El capitalismo neoliberal, como ya lo han comprobado millones de personas alrededor del mundo, es una esperanza fraudulenta. En todas sus modalidades o mutaciones, el funcionamiento y los efectos del capitalismo han sido altamente nocivos para la existencia humana y la naturaleza, a pesar de los múltiples avances científicos y tecnológicos con que se ha hecho más llevadera la vida, de un modo general, mejor que la vivida en siglos anteriores. Esto último no sería lo cuestionable. Es el hecho que éste engendra, para su propia existencia, una situación de dominación, de explotación y de desigualdad que contradice ampliamente la garantía universalizada de los derechos humanos y de la democracia, lo que explica a grandes rasgos los cuestionamientos y las protestas callejeras que sacuden de vez en cuando la aparente armonía social de muchas naciones (algunas desarrolladas, como Francia); obteniendo como conclusión que el sistema capitalista es la raíz principal de todos los problemas confrontados.
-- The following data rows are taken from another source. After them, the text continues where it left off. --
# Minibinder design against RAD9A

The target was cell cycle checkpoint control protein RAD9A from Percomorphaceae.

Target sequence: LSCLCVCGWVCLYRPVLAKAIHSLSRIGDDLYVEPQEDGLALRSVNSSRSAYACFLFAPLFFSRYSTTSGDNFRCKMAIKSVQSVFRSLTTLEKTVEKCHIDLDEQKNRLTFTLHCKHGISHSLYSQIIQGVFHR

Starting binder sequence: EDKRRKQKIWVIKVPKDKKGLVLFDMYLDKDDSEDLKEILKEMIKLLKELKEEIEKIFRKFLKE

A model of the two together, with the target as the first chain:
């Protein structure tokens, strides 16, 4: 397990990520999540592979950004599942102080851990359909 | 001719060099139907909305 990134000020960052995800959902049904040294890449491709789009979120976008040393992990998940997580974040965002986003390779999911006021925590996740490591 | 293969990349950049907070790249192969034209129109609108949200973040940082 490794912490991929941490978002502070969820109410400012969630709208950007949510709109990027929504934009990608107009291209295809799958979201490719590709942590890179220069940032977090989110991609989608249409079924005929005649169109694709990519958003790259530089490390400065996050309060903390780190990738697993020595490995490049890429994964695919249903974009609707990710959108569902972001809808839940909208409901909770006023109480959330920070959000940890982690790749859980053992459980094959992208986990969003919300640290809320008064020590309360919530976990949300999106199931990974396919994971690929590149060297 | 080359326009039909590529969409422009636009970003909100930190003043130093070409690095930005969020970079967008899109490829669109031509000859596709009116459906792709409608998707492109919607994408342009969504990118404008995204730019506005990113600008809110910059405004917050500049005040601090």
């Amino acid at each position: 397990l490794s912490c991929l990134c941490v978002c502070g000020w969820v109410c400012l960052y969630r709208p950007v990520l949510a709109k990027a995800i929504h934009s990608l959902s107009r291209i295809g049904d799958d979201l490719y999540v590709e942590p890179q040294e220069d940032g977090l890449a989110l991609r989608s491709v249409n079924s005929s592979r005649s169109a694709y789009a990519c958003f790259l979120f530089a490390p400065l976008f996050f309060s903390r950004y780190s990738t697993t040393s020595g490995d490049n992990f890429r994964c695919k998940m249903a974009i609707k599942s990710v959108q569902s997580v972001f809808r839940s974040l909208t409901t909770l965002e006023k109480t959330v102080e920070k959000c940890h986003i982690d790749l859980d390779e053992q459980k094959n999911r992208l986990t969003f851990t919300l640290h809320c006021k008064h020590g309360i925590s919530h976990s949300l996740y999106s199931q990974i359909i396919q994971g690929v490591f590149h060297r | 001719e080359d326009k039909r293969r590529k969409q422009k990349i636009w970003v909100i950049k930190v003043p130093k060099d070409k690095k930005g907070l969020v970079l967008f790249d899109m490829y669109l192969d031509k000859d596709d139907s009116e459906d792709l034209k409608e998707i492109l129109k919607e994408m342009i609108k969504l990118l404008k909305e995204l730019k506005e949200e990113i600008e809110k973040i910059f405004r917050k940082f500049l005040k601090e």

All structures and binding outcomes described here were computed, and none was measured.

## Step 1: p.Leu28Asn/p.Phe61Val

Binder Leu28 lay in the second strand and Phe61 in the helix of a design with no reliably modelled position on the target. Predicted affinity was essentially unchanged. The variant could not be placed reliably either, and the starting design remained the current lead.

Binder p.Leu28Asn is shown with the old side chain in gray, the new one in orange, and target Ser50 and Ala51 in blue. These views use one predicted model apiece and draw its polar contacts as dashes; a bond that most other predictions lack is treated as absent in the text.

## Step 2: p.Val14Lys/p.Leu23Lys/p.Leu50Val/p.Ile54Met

El desmantelamiento del Estado de bienestar -tal como ha sido la aspiración del gran capital en su versión neoliberal desde hace más de treinta años- supone exponer a los sectores populares excluidos y subordinados a toda una serie de privaciones, cuya satisfacción estaría ahora en manos privadas, más interesadas en obtener grandes ganancias que en resolver necesidades. Resalta la importancia de la producción y el consumo como elementos determinantes de la felicidad, la autorrealización y el progreso humano, al mismo tiempo que promueve un inmovilismo social, centrando estos logros en la acción individual.
Por eso, Nancy Fraser, en su libro "Capitalismo caníbal. Cómo nuestro sistema está devorando la democracia, el cuidado y el planeta -y qué podemos hacer al respecto", expone que "el capitalismo es un sistema social caníbal. Devora ritualmente sus propias fuentes de sustento, se alimenta de seres y recursos que están en su periferia (como un agujero negro canibaliza a otros cuerpos celestes) y se come a sí mismo como el Uróboro" (serpiente o dragón engullendo su propia cola). La codicia implícita en todas sus actividades le impulsa a explotar, de ser posible, hasta la extenuación a todos los trabajadores, apenas recompensando su esfuerzo diario, exprimiendo sus energías físicas y mentales hasta dejarlos a su suerte como si fueran objetos desechables, sin dignidad. Pero esto exige un mayor entendimiento por parte de aquellos que sufren sus embates (sean personas o pueblos enteros) más que una mera queja. Solo un cuestionamiento profundo del sistema capitalista -desde sus albores hasta nuestros días- podrá motivar su erradicación, para bien del planeta y de la humanidad. Así, la lógica darwinista que le da existencia al capitalismo podría reemplazarse por una más a favor del desarrollo armonioso y en igualdad de la civilización humana, de manera simultánea con la garantía de preservación de toda vida existente en la naturaleza.